- [EXERCISE AIM]:
Every line below that holds the string "single" should be copied.

(Collected data entries)

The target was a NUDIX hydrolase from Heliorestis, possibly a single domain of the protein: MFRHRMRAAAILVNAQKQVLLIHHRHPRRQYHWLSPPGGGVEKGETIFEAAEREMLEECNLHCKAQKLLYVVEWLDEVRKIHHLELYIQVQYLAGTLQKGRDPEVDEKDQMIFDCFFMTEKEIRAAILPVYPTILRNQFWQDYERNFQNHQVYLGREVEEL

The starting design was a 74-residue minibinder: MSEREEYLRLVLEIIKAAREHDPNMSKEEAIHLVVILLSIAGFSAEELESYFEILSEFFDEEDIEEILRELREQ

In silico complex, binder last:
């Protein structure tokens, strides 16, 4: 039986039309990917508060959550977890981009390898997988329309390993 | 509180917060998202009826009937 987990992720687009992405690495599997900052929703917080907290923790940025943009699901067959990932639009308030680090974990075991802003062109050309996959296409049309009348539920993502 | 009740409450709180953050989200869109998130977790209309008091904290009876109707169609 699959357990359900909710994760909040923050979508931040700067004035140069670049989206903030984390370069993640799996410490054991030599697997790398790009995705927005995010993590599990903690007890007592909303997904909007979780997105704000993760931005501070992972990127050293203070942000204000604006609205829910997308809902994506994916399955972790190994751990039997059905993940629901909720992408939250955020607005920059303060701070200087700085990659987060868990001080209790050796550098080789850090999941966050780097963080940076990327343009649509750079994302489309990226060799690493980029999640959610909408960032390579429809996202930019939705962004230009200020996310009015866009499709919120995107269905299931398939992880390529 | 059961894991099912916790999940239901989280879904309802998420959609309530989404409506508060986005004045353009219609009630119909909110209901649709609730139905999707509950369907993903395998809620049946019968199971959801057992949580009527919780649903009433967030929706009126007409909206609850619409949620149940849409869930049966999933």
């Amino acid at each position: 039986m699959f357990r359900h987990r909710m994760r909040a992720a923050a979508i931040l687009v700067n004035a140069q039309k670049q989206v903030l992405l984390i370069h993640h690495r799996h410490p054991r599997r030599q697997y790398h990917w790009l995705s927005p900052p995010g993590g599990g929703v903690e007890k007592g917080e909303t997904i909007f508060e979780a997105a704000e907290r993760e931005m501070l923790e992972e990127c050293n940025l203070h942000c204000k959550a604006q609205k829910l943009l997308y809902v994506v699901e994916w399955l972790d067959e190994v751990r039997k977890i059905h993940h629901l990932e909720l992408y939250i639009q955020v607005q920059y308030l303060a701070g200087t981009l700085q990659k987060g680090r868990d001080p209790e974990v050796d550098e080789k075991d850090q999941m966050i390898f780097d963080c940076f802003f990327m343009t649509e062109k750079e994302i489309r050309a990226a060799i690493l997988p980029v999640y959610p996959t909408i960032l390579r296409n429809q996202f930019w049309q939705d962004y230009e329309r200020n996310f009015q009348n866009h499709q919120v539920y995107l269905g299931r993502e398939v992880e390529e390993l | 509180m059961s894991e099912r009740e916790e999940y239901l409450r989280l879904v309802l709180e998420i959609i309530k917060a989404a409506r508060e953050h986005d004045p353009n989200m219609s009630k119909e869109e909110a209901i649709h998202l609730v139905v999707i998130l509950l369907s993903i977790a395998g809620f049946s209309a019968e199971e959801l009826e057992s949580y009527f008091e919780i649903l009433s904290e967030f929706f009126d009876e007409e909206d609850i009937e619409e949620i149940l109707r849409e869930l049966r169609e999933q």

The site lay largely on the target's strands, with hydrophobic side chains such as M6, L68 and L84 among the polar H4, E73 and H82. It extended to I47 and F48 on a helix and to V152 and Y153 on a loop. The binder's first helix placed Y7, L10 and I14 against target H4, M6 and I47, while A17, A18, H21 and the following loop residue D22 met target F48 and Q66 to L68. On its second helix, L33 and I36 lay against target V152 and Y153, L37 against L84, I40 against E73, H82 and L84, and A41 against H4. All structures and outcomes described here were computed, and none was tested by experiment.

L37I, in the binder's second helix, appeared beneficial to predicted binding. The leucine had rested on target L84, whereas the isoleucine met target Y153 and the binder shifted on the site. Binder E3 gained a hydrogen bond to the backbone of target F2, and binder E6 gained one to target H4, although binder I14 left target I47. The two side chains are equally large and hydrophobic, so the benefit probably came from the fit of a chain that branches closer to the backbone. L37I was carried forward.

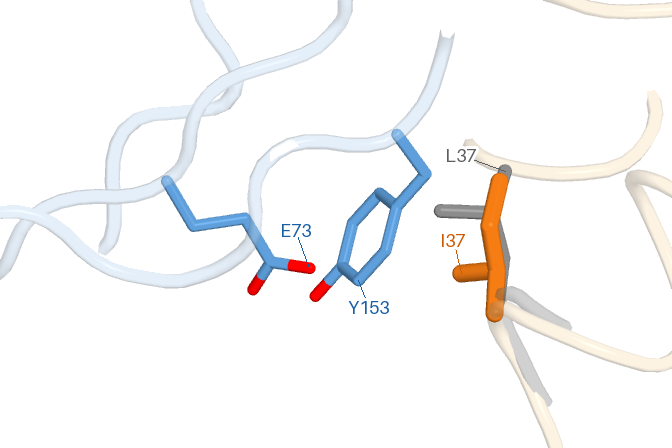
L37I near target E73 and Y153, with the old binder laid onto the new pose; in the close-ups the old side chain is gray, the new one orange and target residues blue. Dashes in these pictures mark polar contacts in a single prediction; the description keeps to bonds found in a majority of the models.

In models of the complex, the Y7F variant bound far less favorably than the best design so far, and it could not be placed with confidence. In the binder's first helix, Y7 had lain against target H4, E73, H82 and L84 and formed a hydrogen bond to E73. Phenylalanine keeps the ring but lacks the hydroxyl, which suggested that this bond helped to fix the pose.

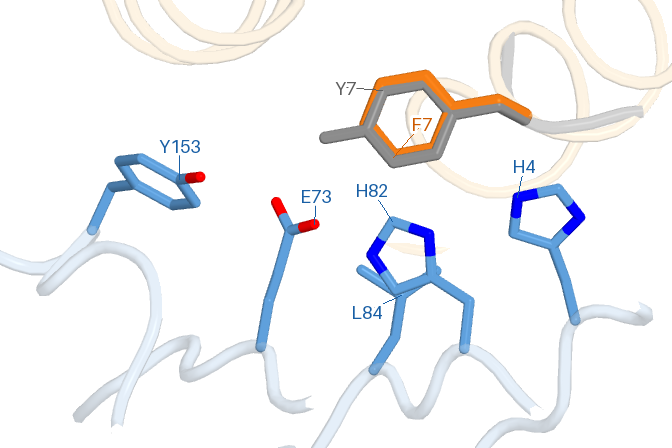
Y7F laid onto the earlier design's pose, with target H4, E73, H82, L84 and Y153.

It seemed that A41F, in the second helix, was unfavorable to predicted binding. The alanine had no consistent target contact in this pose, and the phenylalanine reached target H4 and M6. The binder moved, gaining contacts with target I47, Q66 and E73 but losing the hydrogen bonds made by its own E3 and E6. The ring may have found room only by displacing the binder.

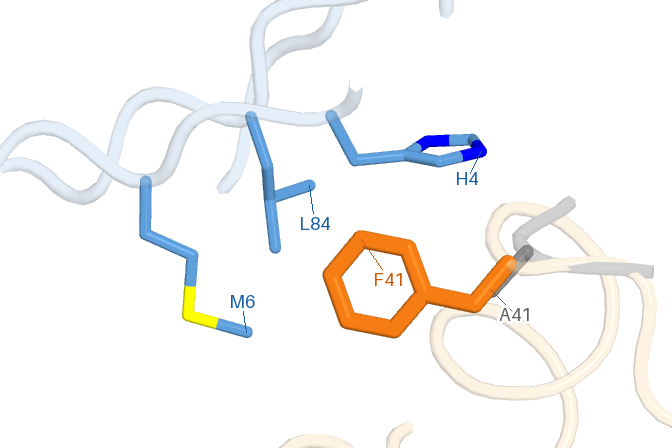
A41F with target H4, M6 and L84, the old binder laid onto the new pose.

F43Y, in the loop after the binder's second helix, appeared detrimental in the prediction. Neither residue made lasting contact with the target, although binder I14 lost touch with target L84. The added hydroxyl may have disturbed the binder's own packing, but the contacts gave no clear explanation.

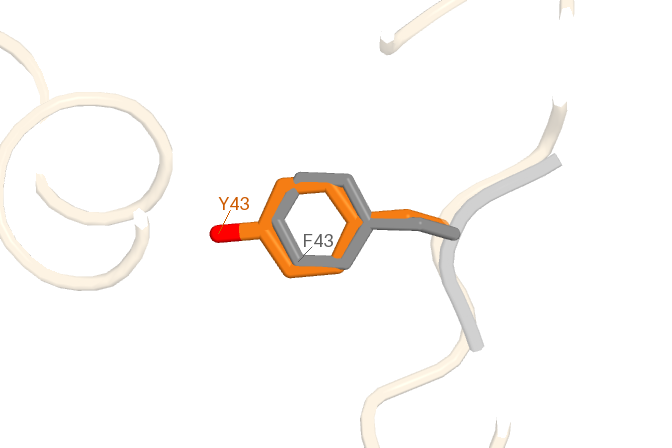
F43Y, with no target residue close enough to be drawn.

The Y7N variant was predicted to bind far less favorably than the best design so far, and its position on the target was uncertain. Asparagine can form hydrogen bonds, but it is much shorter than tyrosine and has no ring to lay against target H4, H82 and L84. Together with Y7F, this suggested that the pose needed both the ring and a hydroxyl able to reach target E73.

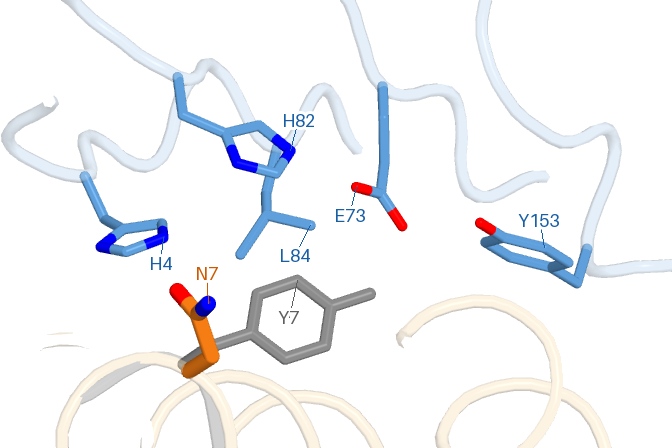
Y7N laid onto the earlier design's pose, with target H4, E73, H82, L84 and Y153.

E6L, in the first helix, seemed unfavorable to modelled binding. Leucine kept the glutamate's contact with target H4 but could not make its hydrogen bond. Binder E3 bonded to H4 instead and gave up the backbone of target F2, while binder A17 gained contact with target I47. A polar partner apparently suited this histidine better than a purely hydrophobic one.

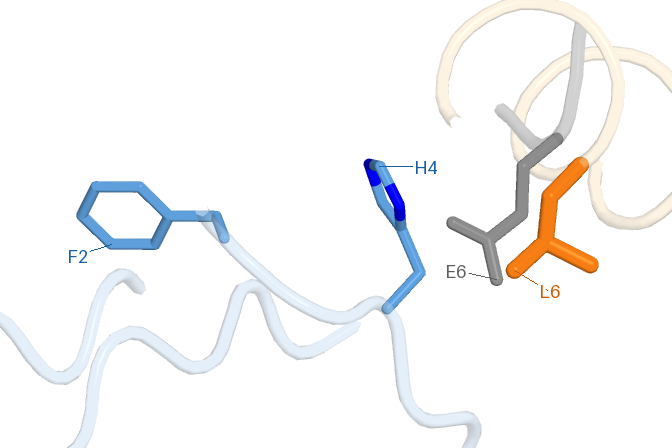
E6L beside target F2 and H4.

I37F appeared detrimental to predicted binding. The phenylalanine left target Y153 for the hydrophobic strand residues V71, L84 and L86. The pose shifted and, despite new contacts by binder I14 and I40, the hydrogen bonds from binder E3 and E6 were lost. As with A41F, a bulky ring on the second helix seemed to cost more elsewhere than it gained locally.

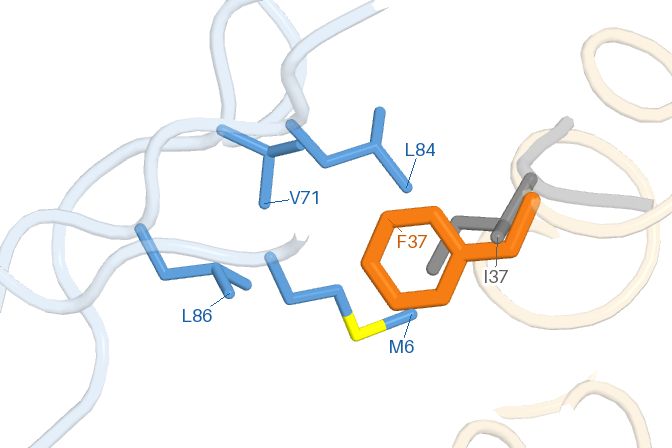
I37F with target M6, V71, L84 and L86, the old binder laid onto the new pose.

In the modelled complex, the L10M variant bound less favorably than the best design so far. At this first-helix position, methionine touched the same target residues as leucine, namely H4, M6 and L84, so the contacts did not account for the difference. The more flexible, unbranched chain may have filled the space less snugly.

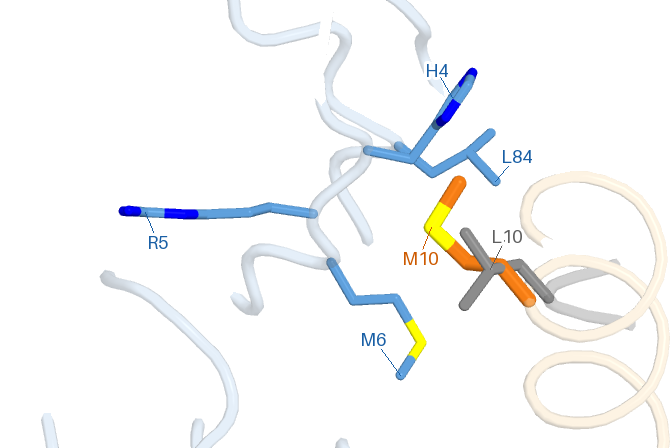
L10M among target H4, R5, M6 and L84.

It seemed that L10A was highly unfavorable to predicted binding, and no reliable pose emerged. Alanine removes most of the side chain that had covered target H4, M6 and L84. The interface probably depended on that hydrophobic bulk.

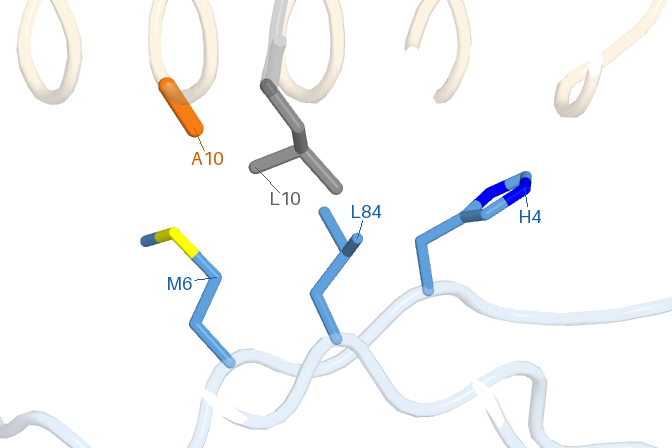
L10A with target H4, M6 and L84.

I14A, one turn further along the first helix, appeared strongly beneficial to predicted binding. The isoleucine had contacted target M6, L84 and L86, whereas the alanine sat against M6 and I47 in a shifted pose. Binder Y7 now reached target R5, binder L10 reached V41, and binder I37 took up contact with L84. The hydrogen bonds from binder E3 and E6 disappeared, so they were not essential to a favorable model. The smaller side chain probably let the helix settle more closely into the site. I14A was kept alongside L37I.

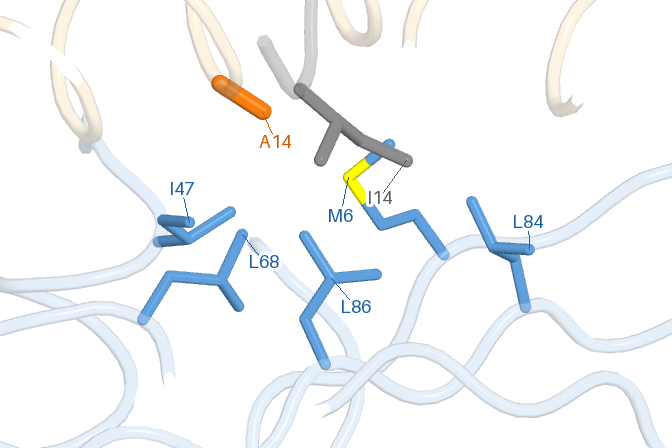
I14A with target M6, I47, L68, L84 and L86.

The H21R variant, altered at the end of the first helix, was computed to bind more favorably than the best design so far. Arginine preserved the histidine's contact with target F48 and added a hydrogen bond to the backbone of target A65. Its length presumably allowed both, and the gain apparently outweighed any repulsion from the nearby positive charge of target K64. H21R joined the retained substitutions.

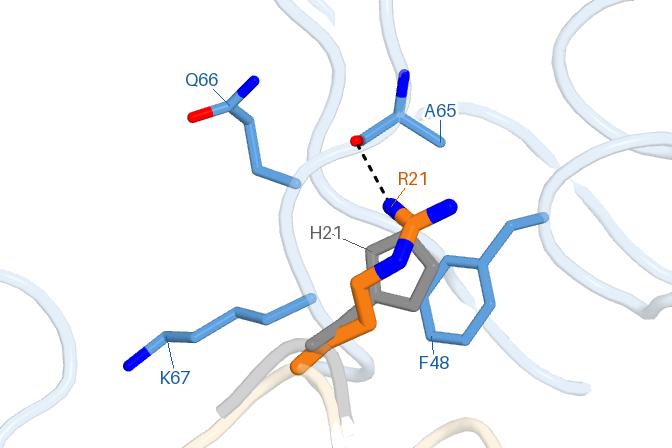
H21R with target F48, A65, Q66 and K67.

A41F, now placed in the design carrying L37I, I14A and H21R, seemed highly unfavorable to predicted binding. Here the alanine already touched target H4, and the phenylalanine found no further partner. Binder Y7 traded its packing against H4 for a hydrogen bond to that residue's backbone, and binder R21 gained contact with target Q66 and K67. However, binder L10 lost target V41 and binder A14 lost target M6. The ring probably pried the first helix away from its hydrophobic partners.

- [OUTPUT OF THE TASK]:
The target was a NUDIX hydrolase from Heliorestis, possibly a single domain of the protein: MFRHRMRAAAILVNAQKQVLLIHHRHPRRQYHWLSPPGGGVEKGETIFEAAEREMLEECNLHCKAQKLLYVVEWLDEVRKIHHLELYIQVQYLAGTLQKGRDPEVDEKDQMIFDCFFMTEKEIRAAILPVYPTILRNQFWQDYERNFQNHQVYLGREVEEL
L37I near target E73 and Y153, with the old binder laid onto the new pose; in the close-ups the old side chain is gray, the new one orange and target residues blue. Dashes in these pictures mark polar contacts in a single prediction; the description keeps to bonds found in a majority of the models.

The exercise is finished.